Exercise brief.
Lines to return, exactly: from the line with "Q: Were the" to the line with "One lysine on" in the entries below, both included.

Collection entries
● ● ●
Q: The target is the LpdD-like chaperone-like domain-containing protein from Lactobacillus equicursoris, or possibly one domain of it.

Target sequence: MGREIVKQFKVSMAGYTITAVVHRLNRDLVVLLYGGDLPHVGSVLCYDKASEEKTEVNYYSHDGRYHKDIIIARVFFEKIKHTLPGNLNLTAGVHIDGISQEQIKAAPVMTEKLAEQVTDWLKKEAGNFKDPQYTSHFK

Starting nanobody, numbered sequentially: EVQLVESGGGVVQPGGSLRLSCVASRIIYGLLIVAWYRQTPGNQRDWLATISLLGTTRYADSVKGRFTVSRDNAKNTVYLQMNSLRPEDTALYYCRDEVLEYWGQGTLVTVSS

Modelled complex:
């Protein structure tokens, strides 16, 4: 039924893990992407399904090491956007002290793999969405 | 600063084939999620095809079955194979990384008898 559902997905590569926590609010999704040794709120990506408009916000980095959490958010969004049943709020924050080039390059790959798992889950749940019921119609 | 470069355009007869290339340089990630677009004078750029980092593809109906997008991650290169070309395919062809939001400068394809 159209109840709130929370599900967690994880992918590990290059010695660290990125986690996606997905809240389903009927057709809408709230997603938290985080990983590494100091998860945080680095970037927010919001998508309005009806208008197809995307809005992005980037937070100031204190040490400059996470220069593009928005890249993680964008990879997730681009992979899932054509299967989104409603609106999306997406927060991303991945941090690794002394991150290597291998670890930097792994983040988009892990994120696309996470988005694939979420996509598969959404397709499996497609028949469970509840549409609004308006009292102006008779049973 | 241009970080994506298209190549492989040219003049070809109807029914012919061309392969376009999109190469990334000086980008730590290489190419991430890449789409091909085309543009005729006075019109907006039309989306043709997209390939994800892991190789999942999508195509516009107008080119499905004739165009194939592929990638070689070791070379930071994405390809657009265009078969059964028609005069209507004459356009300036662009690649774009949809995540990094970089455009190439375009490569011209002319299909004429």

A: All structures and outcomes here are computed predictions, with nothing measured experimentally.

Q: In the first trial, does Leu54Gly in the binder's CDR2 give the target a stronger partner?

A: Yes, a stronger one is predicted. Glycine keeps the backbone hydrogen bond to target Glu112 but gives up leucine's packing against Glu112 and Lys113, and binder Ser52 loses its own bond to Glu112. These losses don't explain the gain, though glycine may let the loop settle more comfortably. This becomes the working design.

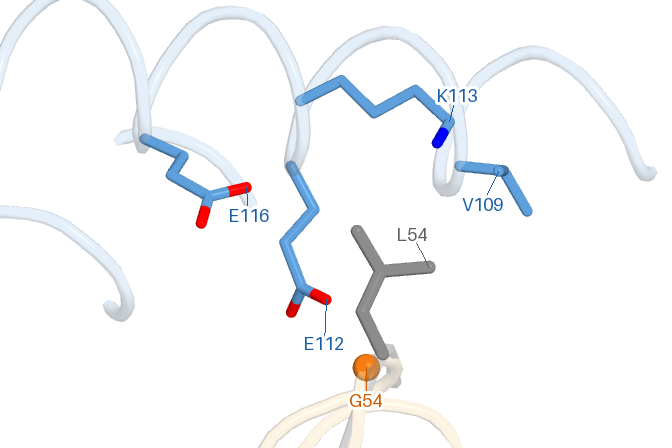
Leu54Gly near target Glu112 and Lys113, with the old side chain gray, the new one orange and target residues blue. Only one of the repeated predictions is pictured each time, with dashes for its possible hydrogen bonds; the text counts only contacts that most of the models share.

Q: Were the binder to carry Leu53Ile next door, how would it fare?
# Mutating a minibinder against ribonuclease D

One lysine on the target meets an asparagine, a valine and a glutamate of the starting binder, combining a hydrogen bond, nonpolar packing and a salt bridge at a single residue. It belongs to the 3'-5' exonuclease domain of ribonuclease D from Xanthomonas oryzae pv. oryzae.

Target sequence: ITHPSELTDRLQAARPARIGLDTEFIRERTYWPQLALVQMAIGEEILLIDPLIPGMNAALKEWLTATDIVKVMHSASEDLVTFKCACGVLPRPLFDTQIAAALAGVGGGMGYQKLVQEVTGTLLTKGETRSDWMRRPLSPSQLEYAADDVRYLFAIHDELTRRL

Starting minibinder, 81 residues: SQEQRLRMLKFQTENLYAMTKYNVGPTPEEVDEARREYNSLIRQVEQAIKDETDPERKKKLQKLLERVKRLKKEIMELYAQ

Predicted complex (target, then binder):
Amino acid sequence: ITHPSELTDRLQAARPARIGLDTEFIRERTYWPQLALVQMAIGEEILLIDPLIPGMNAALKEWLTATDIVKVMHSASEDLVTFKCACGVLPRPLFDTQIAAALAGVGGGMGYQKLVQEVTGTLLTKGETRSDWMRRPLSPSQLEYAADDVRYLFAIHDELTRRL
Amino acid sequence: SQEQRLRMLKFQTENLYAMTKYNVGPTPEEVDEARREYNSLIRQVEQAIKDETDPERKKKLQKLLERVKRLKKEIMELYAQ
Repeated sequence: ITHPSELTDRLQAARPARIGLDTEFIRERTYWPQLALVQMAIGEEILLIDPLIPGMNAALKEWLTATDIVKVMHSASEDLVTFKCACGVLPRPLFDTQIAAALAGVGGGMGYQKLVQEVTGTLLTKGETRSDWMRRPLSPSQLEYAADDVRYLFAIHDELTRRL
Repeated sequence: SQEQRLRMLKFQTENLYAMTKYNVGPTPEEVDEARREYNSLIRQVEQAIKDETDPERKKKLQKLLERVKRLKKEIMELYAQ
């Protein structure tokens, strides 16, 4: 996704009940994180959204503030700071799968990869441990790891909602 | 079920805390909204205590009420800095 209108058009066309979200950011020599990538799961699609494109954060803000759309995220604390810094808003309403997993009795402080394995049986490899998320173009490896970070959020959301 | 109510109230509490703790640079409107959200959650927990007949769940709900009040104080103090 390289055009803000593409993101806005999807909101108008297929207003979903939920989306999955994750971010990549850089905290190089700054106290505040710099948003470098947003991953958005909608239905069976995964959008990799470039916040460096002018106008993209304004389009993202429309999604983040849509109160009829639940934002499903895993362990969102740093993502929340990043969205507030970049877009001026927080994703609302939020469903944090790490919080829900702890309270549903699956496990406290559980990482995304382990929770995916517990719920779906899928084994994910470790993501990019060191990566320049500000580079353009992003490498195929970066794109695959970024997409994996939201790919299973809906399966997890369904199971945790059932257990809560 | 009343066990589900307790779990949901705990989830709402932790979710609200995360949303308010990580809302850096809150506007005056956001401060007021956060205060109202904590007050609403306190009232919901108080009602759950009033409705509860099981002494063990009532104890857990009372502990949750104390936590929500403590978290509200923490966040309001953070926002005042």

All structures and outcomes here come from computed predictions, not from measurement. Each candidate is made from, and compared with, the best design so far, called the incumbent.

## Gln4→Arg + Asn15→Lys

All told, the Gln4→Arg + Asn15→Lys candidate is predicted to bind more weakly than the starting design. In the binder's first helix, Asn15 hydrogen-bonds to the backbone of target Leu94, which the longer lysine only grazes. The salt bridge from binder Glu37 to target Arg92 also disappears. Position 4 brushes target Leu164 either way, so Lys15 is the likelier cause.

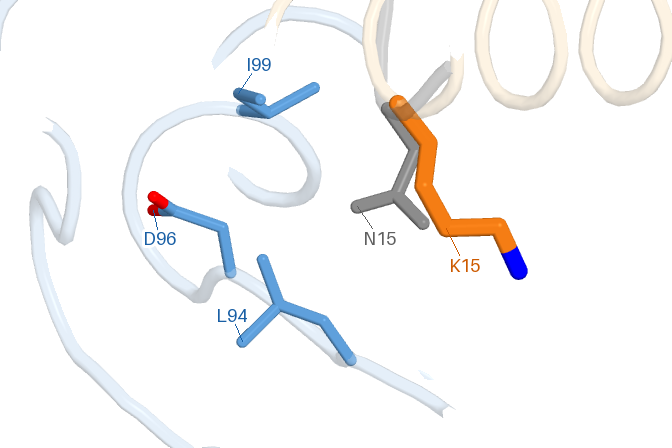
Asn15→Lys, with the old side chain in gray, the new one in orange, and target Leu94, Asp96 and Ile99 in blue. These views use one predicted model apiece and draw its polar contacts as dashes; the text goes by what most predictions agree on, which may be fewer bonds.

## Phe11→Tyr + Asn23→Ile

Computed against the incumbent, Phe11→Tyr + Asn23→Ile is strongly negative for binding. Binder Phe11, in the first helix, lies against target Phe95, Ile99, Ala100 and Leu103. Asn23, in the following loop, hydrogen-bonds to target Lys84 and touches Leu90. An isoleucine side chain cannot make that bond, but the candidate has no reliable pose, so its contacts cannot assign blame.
● ● ●
Task solution.
Q: Were the binder to carry Leu53Ile next door, how would it fare?
# Mutating a minibinder against ribonuclease D

One lysine on the target meets an asparagine, a valine and a glutamate of the starting binder, combining a hydrogen bond, nonpolar packing and a salt bridge at a single residue. It belongs to the 3'-5' exonuclease domain of ribonuclease D from Xanthomonas oryzae pv. oryzae.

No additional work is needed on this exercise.